I immediately began to clean up my work space. Cleaning the brushes and squeegee was easily done in the kitchen sink with warm, soapy water. To clean the screen, I had a bottle of Speedball brand cleaner. I placed the screen in my bathtub and poured about a third of a cup of cleaner all across the screen’s surface and left it for five minutes (according to the directions). I began to scrub the screen with a nylon dish sponge, but realized only the ink was coming off while the screen filler remained. I turned hot water on the screen while I scrubbed, and while some of the filler began to lift in areas it was thickest, it remained. I poured another third cup cleaner on the screen and left it to sit. The directions called for very hot water, so when I returned to scrub the screen, I turned the shower on hot, focusing the stream of water on the screen as I scrubbed. The sponge didn’t appear to be abrasive enough, and I remembered a potato scrub brush I had in the kitchen. With the brush, filler began to come off, but it took focused scrubbing. Over phases of letting the screen sit and running hot water over it while scrubbing it, and becoming soaked from the waist up, I used up the bottle of cleaner (16 oz) in its entirety. After twenty five minutes of scrubbing, the screen had come mostly clean. The pencil drawing was still visible and a light tint of rust could be seen (like a negative of the design). I leaned the screen against the wall in the hallway of my apartment to dry overnight. After cleaning the screen in my bathtub, it was necessary to clean my bathtub.

This first print, with clean up, took close to four hours. While I was content with my first prints, my hands ached from scrubbing and my skin felt raw from the screen cleaner (I did not wear gloves). Between the drawing, painting, and printing which I did all standing up at my kitchen table (which stands at less than 2”5, while I stand at 5”7) and kneeling into my bathtub to clean the screen, my back ached. For future prints, while limited to this space, I will have to make adjustments to this process. Another matter that arose was the smell; the ink, screen filler, and cleaner all had strong odors. I had the window open in my kitchen while I worked, but do not have a functional window in my bathroom. After I was finished working, I positioned fans to try to ventilate the space.

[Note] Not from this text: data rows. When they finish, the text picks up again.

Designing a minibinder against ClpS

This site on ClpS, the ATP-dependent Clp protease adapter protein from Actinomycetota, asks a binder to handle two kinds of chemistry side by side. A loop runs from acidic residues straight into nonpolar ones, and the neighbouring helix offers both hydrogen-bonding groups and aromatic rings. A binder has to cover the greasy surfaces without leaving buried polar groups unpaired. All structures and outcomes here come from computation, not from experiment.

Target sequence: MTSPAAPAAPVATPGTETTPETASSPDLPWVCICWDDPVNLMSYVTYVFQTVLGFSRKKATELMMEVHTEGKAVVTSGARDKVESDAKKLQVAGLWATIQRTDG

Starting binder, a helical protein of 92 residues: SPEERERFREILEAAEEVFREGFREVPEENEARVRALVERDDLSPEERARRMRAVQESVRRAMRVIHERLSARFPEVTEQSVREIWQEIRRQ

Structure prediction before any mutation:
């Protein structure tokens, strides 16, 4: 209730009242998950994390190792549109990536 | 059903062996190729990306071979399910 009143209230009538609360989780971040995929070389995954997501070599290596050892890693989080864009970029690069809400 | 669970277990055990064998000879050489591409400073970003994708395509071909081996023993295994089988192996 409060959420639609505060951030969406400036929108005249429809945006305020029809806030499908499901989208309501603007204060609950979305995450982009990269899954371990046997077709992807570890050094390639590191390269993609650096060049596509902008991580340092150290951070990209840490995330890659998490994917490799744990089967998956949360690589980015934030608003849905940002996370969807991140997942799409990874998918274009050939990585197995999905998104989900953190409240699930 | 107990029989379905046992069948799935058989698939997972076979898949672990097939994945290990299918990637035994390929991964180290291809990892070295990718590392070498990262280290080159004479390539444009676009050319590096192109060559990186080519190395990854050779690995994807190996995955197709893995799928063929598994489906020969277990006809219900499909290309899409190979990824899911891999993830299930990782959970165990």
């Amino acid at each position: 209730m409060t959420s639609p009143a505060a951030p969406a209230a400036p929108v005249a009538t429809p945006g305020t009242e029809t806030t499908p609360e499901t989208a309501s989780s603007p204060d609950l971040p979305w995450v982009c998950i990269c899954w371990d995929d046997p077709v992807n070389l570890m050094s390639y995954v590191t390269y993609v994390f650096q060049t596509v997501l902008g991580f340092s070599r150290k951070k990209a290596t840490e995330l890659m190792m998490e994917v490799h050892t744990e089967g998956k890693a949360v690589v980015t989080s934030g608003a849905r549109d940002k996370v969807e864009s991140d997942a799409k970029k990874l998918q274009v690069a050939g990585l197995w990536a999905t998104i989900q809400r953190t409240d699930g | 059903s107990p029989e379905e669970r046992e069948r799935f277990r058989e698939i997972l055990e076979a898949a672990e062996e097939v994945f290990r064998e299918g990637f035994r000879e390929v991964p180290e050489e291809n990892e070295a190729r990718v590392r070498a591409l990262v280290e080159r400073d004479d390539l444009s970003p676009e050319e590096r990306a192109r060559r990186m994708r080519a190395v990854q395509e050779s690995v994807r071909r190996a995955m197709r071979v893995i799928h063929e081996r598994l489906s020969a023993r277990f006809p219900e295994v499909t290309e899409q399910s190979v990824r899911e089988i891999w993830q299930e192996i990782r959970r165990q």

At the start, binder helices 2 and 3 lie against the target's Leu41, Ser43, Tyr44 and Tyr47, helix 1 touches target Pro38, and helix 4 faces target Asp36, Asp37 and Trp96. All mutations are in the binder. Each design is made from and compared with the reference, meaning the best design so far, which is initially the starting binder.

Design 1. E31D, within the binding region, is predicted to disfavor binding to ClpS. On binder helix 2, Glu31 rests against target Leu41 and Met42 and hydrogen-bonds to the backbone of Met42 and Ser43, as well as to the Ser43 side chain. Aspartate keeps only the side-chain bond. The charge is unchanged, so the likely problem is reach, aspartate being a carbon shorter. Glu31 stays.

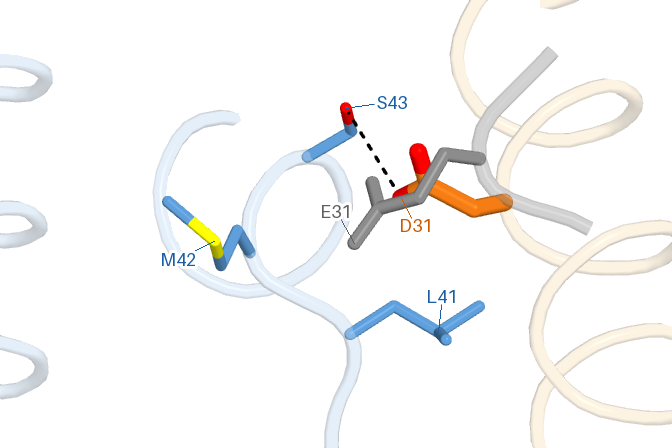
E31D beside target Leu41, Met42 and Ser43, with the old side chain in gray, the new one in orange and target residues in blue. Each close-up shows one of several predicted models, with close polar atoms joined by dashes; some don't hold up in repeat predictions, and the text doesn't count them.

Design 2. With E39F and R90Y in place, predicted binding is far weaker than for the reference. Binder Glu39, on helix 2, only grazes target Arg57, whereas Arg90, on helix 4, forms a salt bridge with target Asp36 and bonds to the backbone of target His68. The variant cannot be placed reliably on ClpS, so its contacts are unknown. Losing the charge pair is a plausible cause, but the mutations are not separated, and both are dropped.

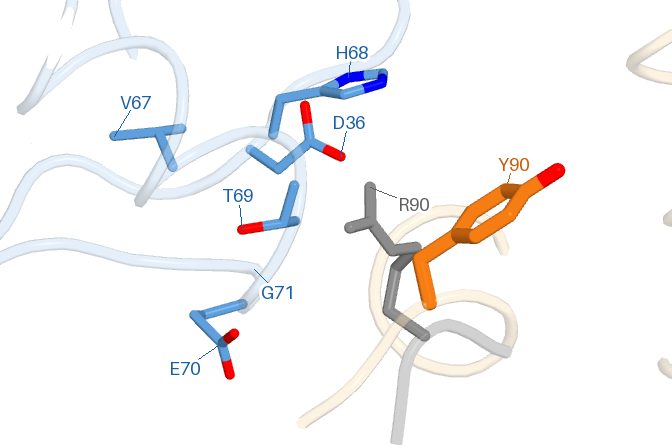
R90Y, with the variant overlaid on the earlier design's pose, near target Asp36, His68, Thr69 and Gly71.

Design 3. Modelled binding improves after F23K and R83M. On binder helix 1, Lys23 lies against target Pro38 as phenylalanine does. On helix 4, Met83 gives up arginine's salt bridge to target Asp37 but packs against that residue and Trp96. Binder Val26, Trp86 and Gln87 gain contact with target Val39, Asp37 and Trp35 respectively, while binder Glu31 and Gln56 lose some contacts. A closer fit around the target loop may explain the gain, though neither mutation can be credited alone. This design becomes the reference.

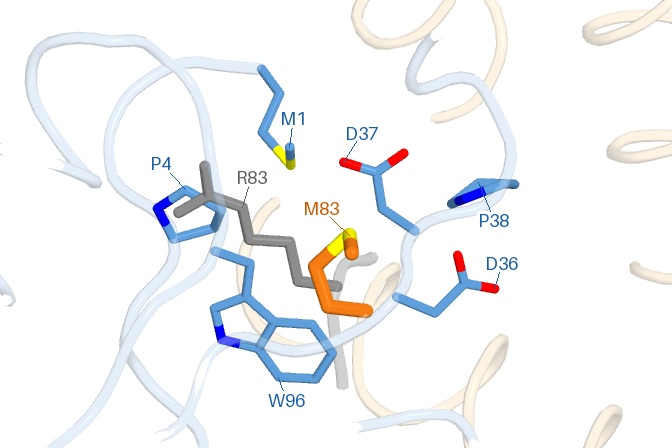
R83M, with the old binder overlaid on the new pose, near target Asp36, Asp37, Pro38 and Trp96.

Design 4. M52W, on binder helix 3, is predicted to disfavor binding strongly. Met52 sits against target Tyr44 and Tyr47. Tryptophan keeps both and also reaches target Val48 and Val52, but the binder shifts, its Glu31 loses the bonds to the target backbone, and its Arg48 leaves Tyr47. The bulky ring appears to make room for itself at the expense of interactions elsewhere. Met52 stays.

It only occurred to me then to read the label on the cleaner, which carries a Caution Label for hazardous materials. Although it is deemed safe to use with appropriate caution. I looked up the label on the web to learn that it was a skin and eye irritant, not unexpected, but that it also shouldn’t be inhaled, particularly as a mist. In my unventilated bathroom with the shower on hot, I assume this could become potentially hazardous. I searched on the web for alternative screen cleaners and read that detergent could be used.

For my next print, I need to take steps to alleviate back strain during the process. I would also like to try cleaning my screen without using the Speedball cleaner. After this first print, I find myself really thinking about the idea of a workshop  – a designated place to work in. Some place that equipment and tools can remain up/out, and that has furniture or equipment conducive to what needs to be done in order to make. How essential is this space?